13. At this juncture, a reference of Bonanzo Engineering & Chemical Pvt. Ltd. v. Commissioner of Central Excise reported in 2012(4) SCC 771 is material and in the said decision, the Hon’ble Apex Court in paragraph Nos.11 and 14 has observed as under:

“11. The sum and substance of the reasoning of the Tribunal appears to be that merely because the assessee has paid the excess duty on those items which he was not supposed to pay in view of the exemption notification dated 1.3.1988 and merely because the assessee has not claimed the refund of the excess duty paid, that amount paid by him under the Notification dated 1.3.1988 requires to be taken for the purpose of computing the aggregate value of the clearances under the notification No.175/86-CE. In our view, merely because the assessee, maybe, by mistake pays duty on the goods which are exempted from such payment, does not mean that the goods would become goods liable for duty under the Act. Secondly, merely because the assessee has not claimed any refund on the duty paid by him would not come in the way of claiming benefit of the Notification No.175/86-CE dated 1.3.86.”

14. Thus, the Hon’ble Apex Court has taken a view that merely because by mistake, the assessee paid duties on the goods which are exempted from payment does not mean that the goods would become goods liable for the duty under the Act.

15. In the case of Share Medical Care v. Union of India reported in 2007(4) SCC, 573, paragraph Nos.10 and 15 are reproduced hereunder:

“10. Having heard learned counsel for the parties, in our opinion, the appeal deserves to be allowed. It is, no doubt, true that initially the appellant claimed exemption under category 2 of exemption notification which was granted. That, however, does not mean that the appellant could not claim exemption under category 3. So far as cancellation of exemption under category 2 is concerned, we are not called upon to decide legality or otherwise of the said decision as it has not been challenged before us in the present proceedings. The short question which we have to answer is whether the appellant could claim exemption under category 3 and nonconsideration of the said application by the Deputy Director General (Medical) is in consonance with law. Our reply is in the negative. And we are supported in our view by the decisions of this Court.

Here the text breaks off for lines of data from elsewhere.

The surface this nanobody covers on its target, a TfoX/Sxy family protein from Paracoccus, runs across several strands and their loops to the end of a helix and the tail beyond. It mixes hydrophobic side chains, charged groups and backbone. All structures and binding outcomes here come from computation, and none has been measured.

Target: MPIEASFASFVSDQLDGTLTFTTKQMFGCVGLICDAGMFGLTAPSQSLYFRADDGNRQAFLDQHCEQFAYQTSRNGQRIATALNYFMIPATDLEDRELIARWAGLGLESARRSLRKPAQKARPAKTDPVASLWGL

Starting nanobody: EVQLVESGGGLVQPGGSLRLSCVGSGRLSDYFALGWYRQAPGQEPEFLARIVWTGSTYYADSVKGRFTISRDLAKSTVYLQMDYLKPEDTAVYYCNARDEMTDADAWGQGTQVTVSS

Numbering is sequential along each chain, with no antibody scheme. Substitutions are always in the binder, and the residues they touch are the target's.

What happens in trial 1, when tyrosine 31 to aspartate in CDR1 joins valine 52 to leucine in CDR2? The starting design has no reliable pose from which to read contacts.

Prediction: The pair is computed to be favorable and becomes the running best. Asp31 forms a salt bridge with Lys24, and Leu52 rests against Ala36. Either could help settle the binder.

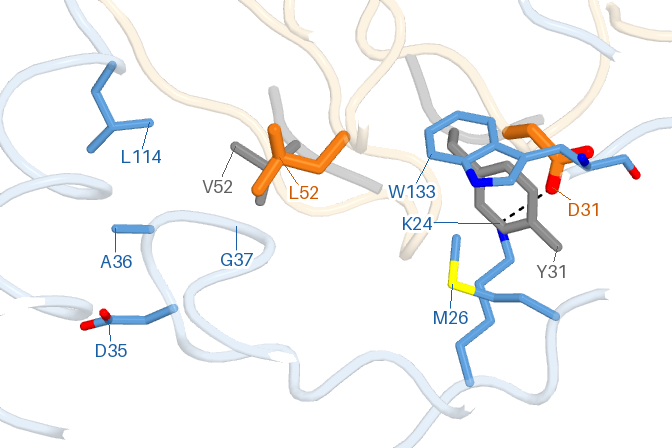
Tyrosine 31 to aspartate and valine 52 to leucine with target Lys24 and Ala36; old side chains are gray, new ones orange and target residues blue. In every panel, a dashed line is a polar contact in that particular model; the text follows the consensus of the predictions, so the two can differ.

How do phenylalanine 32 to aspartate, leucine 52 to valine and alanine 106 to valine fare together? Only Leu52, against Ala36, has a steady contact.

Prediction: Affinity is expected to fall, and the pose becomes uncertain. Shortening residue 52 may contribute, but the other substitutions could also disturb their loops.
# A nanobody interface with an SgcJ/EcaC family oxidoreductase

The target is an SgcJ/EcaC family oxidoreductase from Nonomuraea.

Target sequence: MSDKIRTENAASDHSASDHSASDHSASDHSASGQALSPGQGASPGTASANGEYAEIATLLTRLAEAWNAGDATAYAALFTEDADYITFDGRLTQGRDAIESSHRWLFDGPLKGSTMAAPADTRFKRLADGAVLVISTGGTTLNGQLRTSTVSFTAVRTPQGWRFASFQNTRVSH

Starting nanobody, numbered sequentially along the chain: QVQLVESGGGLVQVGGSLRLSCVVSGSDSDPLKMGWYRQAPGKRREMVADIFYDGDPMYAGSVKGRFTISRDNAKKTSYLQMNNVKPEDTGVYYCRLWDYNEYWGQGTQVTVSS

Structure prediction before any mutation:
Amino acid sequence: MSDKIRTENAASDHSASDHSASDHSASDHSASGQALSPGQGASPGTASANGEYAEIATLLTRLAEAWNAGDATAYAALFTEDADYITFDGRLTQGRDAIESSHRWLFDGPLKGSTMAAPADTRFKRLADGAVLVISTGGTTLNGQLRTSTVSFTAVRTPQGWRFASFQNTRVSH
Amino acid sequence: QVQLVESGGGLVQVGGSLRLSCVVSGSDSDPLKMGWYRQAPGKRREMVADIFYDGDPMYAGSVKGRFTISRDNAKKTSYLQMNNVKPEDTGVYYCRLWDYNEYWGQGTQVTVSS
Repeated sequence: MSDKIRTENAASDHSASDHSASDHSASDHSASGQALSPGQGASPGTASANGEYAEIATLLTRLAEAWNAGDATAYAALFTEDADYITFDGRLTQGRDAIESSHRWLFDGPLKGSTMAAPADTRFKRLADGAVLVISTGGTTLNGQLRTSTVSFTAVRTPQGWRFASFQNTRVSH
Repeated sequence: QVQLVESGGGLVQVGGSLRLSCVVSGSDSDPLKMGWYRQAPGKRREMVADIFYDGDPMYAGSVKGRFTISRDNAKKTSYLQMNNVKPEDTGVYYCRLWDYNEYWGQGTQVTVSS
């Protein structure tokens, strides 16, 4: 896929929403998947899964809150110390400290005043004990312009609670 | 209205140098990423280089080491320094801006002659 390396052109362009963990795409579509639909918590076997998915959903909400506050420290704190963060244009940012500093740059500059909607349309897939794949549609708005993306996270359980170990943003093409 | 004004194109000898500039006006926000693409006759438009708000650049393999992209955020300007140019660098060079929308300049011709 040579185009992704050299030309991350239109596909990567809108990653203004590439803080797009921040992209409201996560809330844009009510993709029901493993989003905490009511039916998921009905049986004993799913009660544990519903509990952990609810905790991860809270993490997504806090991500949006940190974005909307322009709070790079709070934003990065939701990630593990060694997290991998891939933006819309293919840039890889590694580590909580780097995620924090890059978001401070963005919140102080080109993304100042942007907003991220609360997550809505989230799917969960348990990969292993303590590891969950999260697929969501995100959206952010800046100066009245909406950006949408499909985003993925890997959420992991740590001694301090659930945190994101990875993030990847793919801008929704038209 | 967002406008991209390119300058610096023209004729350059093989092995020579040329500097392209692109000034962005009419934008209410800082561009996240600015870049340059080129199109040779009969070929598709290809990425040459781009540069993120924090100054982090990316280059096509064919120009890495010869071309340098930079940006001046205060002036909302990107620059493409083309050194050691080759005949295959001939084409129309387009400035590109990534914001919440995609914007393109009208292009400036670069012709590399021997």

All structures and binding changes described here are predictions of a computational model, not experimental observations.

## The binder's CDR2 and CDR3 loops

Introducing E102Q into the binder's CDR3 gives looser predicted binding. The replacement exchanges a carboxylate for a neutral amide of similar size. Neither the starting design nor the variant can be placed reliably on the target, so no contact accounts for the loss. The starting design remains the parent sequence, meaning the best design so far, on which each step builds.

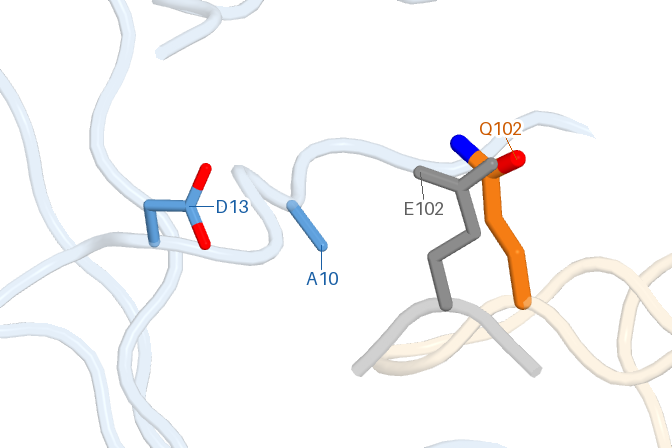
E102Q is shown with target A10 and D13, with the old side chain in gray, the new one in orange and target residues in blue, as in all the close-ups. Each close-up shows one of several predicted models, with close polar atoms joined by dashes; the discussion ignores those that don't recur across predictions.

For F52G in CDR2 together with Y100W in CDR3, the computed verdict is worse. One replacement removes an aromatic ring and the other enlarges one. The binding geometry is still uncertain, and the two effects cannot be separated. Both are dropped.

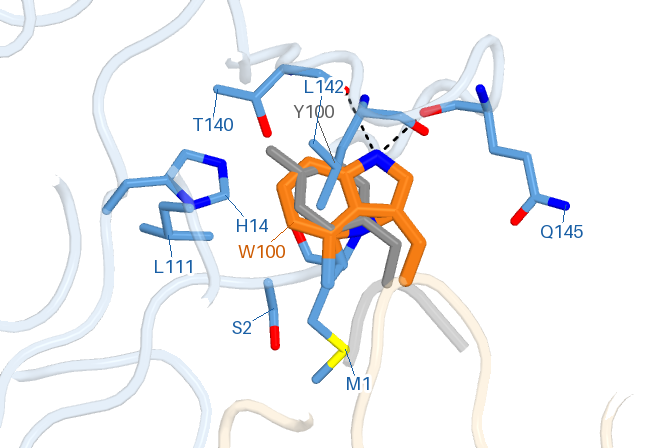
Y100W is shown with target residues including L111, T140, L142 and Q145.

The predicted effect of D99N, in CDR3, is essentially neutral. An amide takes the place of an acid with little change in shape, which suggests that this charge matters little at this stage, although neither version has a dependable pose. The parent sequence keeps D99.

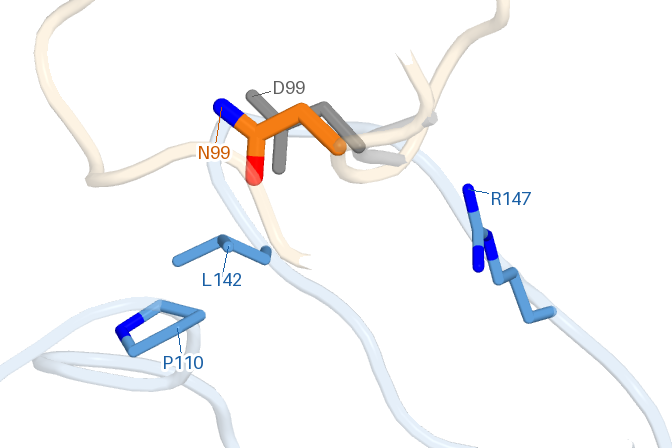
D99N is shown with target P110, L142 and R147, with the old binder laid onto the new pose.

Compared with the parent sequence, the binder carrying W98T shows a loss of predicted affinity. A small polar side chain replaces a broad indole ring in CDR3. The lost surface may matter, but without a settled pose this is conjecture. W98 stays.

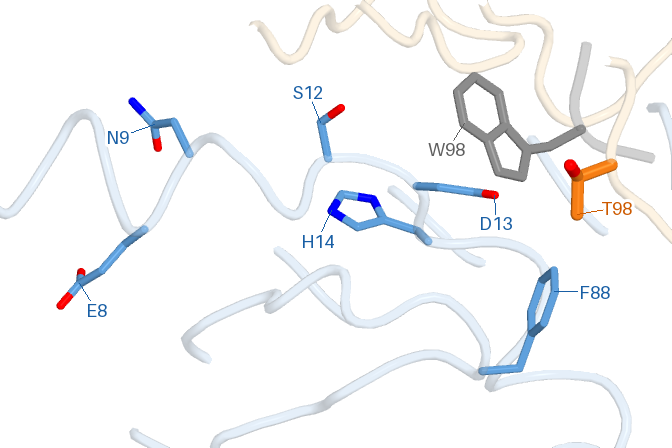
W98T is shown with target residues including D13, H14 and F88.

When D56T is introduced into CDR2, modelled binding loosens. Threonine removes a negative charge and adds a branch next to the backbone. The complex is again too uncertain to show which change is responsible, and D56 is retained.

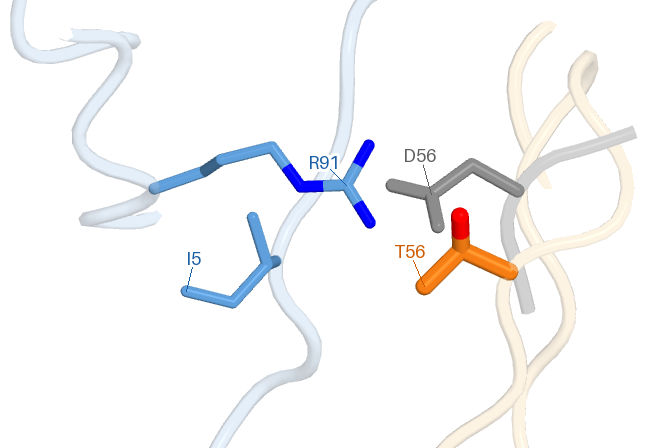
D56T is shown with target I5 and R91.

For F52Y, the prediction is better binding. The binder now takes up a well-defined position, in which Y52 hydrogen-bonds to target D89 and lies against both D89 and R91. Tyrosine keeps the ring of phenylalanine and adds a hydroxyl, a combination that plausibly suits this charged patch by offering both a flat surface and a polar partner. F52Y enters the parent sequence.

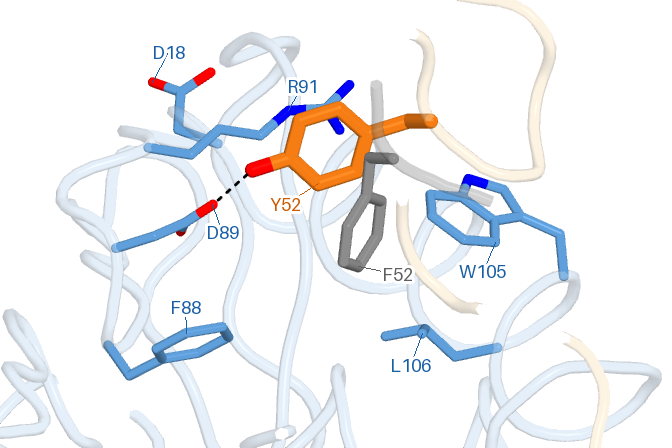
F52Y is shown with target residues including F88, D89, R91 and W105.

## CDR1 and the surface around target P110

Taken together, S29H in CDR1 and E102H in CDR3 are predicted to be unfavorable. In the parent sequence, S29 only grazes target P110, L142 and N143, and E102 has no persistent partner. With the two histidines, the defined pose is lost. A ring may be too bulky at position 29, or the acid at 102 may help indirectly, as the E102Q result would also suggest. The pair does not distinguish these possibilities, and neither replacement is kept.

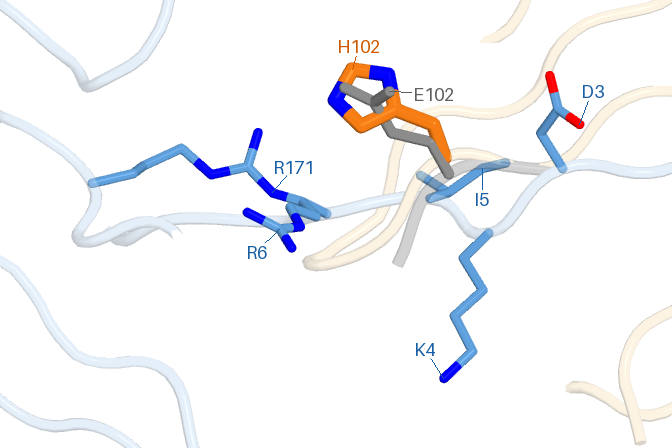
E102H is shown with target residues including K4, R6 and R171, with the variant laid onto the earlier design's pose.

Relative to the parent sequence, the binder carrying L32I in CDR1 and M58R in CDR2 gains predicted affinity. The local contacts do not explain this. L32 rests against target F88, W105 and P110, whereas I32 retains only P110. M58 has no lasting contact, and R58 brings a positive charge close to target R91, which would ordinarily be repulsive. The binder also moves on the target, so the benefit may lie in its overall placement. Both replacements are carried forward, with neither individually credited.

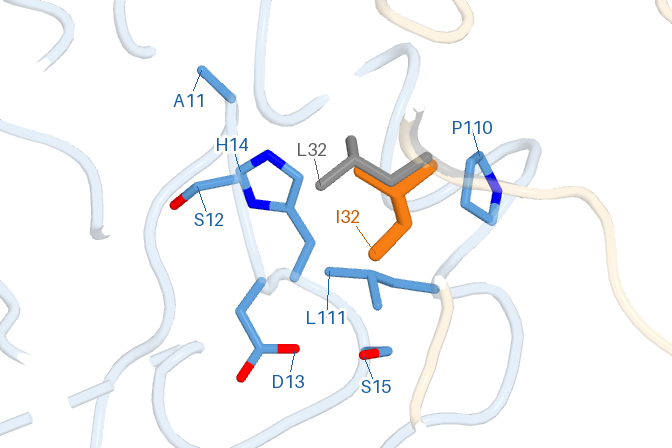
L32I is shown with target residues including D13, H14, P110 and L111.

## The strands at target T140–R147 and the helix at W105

15. From the above decisions, it is clear that even if an applicant does not claim benefit under a particular notification at the initial stage, he is not debarred, prohibited or estopped from claiming such benefit at a later stage.”

16. Thus, in view of the aforesaid view taken by the Hon’ble Apex Court, the petition deserves to be allowed and the same is allowed. The order dated 22.6.2021 passed by the respondents is hereby quashed and set aside and the respondents are directed to refund the amount of 23,09,100/- with interest applicable as per law within reasonable time from the date of receipt of copy of this judgment. Rule is made absolute. No order as to costs. Direct service is permitted.